ICTU- The Clinical Program
ICTU has a number of ongoing clinical tests and research.
- Organ Procurement - The number of islet cells per pancreas is limited, and the goal is to maximize islets harvested per pancreas. This involves both optimal isolation techniques and maintaining islet viability. Criteria for selection of donor pancreas must be extremely stringent. These include age, body mass index, and duration of intensive care. Surgical techniques employed in harvesting the pancreas are critical since the time of warm and cold ischemia affects cell viability.
- Islet Isolation - Progress has been made on increasing the yield of viable islet cells harvested per gram of pancreatic tissue. Cells are continuously maintained in optimal conditions to avoid ischemic changes. Fresh cells are also used for transplantation to ensure maximal cell survival.
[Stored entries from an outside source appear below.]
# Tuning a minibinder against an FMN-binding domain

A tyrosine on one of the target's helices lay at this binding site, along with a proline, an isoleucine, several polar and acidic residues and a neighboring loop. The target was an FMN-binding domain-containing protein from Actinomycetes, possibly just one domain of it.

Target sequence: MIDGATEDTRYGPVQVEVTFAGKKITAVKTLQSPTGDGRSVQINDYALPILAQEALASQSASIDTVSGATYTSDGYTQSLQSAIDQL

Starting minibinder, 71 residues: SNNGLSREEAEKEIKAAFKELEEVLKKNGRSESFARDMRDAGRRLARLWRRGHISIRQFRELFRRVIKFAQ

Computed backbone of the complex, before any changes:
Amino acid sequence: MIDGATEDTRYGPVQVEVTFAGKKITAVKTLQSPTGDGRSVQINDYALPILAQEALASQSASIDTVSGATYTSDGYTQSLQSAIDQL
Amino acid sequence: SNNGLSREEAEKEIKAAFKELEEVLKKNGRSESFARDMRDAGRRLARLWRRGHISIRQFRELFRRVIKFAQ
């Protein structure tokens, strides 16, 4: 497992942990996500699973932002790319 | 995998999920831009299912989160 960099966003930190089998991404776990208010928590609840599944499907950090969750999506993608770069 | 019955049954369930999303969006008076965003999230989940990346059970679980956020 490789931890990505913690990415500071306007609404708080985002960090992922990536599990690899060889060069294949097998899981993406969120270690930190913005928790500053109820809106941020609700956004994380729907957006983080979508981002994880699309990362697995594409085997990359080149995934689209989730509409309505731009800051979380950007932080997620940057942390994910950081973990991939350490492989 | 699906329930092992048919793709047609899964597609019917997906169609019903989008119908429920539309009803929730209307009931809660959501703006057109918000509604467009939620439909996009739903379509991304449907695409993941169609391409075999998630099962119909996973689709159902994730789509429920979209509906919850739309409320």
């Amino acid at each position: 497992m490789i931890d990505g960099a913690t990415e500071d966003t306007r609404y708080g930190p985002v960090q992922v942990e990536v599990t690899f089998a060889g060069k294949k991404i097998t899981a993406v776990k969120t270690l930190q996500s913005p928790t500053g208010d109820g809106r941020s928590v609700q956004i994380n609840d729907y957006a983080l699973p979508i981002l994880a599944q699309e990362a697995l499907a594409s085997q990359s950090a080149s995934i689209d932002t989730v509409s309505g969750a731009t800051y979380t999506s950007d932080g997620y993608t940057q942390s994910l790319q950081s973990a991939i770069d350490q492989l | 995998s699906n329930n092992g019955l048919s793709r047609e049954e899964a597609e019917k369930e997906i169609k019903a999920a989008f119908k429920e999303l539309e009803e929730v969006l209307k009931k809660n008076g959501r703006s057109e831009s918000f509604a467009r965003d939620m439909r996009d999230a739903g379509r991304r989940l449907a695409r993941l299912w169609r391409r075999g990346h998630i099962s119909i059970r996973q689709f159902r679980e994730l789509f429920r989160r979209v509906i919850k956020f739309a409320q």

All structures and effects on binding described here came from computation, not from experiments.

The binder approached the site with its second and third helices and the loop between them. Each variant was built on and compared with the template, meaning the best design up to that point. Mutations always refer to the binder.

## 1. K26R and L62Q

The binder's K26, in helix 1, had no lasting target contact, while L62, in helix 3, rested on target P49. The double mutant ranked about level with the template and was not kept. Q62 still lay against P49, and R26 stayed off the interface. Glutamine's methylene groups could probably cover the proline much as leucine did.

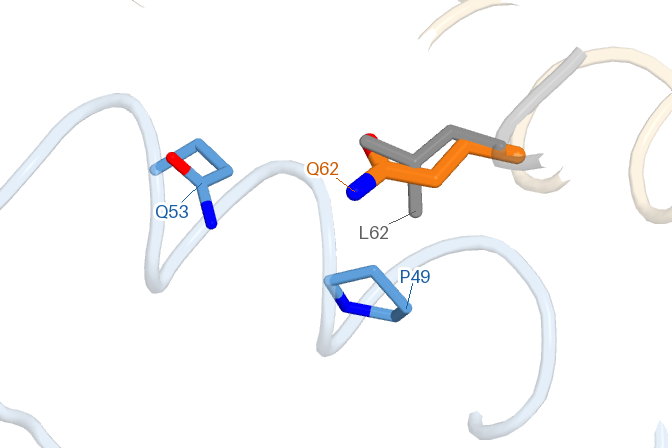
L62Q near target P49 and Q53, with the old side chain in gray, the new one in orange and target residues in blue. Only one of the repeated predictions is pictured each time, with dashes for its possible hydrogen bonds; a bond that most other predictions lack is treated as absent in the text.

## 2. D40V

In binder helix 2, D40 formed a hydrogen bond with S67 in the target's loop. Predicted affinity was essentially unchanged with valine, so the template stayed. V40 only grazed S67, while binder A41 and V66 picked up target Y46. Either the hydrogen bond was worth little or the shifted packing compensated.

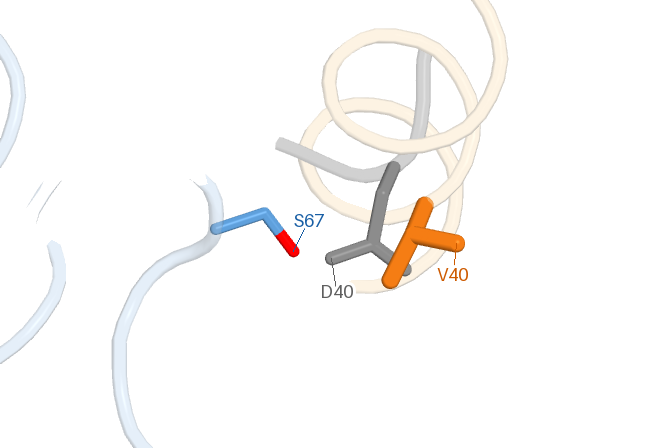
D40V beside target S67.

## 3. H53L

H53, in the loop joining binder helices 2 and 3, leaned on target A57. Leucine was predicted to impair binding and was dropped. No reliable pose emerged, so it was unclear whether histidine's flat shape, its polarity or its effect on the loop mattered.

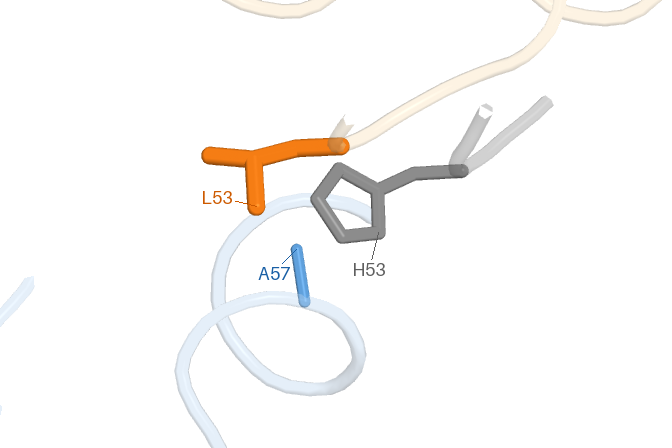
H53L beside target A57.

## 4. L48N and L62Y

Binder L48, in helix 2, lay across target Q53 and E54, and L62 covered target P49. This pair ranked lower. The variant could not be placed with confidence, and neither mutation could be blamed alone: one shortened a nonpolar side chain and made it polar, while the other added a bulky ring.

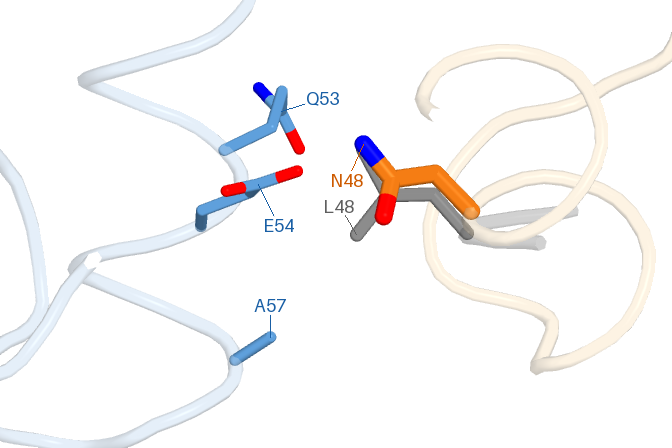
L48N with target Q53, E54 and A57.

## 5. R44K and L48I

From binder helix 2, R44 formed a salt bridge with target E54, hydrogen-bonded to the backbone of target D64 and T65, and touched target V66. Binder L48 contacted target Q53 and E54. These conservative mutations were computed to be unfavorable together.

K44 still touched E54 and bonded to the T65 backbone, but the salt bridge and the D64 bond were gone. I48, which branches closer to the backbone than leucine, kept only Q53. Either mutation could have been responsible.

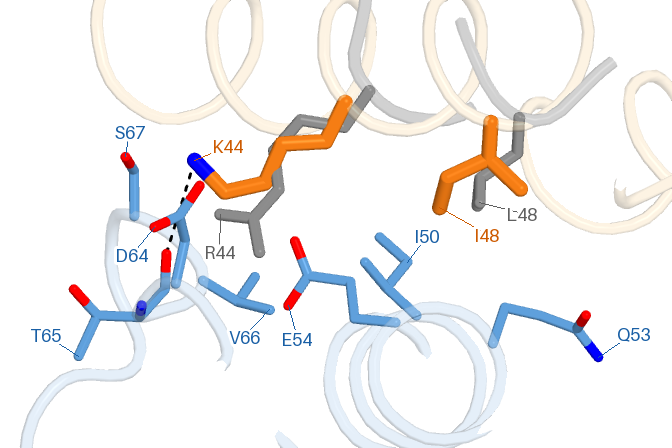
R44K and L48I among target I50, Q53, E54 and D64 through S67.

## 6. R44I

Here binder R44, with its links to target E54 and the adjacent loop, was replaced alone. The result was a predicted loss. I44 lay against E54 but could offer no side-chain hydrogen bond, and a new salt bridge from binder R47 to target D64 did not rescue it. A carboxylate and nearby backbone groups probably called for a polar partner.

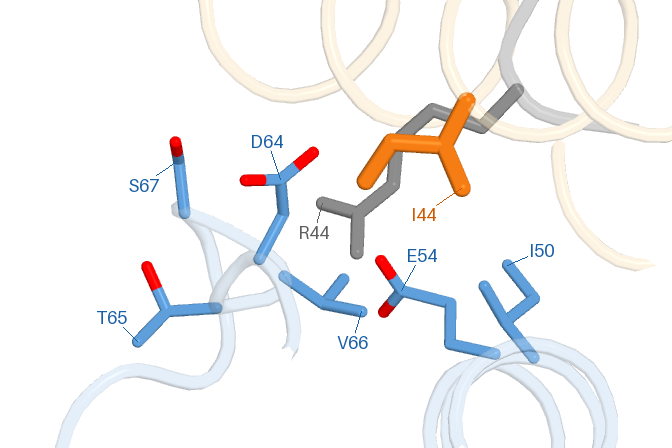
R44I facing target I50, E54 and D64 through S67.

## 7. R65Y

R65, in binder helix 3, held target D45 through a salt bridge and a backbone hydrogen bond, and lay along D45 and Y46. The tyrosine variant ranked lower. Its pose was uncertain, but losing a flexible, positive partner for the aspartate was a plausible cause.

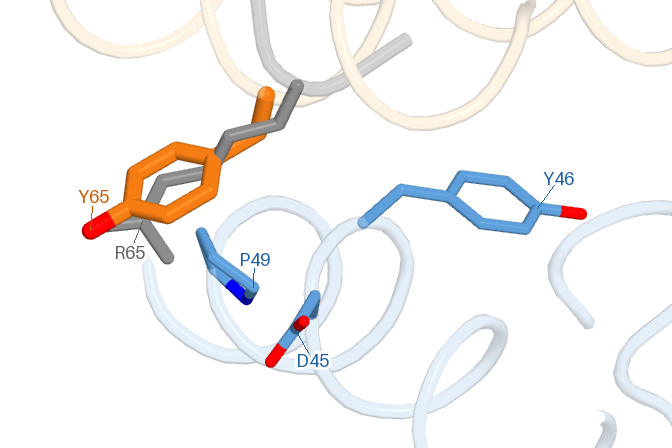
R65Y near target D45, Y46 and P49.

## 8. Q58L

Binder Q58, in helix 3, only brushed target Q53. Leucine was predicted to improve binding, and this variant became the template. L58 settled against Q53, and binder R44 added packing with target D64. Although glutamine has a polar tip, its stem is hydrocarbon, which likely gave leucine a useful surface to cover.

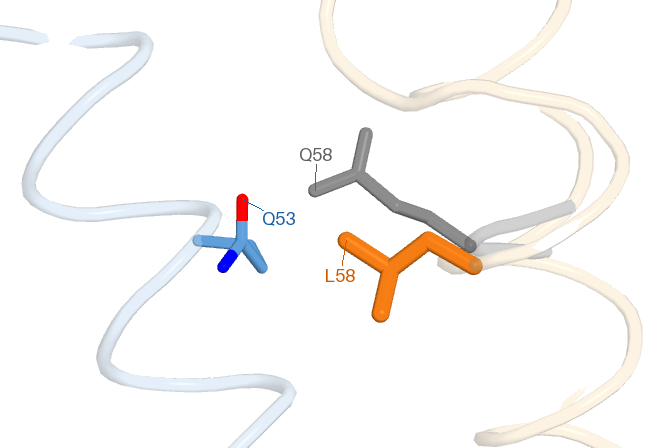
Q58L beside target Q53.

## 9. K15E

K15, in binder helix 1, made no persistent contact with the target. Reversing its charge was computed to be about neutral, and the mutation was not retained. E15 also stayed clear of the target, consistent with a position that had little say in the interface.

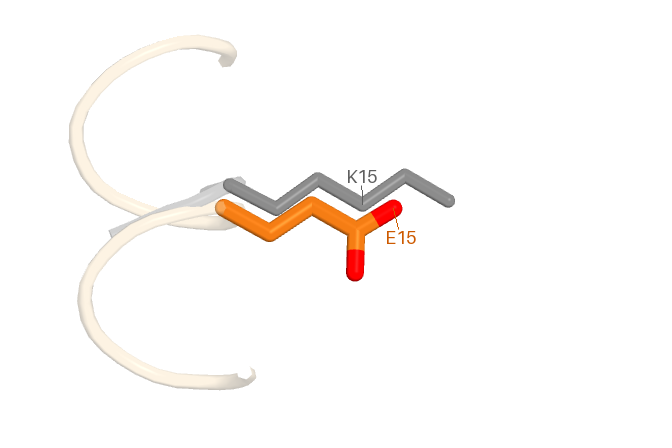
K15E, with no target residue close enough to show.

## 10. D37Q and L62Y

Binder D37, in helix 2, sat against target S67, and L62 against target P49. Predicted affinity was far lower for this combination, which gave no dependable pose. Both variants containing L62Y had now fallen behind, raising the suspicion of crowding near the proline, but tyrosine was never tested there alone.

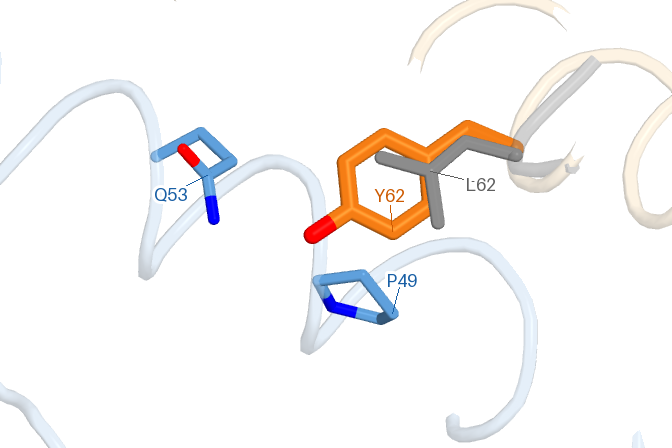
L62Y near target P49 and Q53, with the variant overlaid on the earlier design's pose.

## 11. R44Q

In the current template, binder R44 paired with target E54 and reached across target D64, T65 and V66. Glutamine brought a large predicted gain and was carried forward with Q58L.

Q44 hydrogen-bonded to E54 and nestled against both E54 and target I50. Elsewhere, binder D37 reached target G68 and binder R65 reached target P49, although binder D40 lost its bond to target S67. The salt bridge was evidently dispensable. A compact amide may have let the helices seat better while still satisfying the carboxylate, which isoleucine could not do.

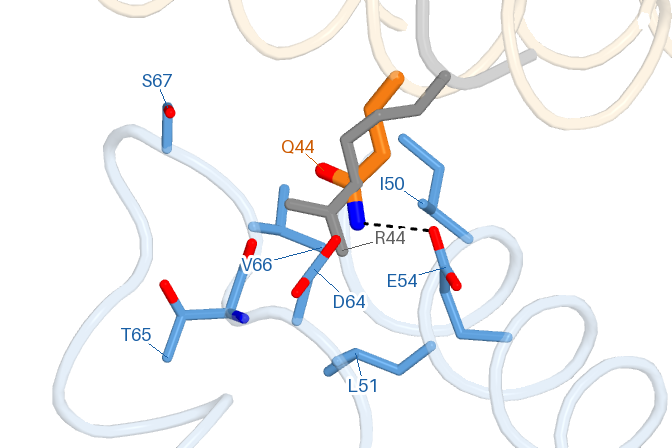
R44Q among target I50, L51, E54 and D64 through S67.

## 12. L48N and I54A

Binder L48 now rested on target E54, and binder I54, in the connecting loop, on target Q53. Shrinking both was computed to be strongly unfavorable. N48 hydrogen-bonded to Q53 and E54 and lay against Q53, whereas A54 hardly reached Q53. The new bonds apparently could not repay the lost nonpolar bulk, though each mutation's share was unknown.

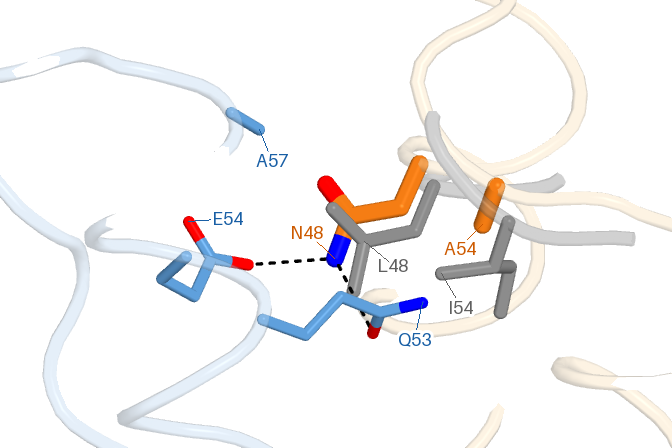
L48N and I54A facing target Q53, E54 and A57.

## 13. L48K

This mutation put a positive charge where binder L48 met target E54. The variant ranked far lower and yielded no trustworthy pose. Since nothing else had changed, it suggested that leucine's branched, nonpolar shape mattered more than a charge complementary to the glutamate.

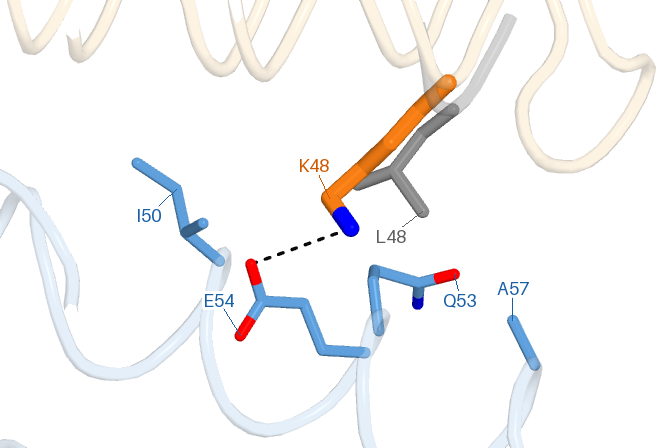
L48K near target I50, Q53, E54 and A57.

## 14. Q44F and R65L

- Quantification and Functional Testing - A key to the success of a given transplant is the number of viable, functional cells transplanted. As part of the preparation of islet cells for transplant, isolated islet cells will be tested for viability and the ability to appropriately secrete insulin. The assays used will be designed for rapid turn around so that results will be available immediately after islet cell harvest.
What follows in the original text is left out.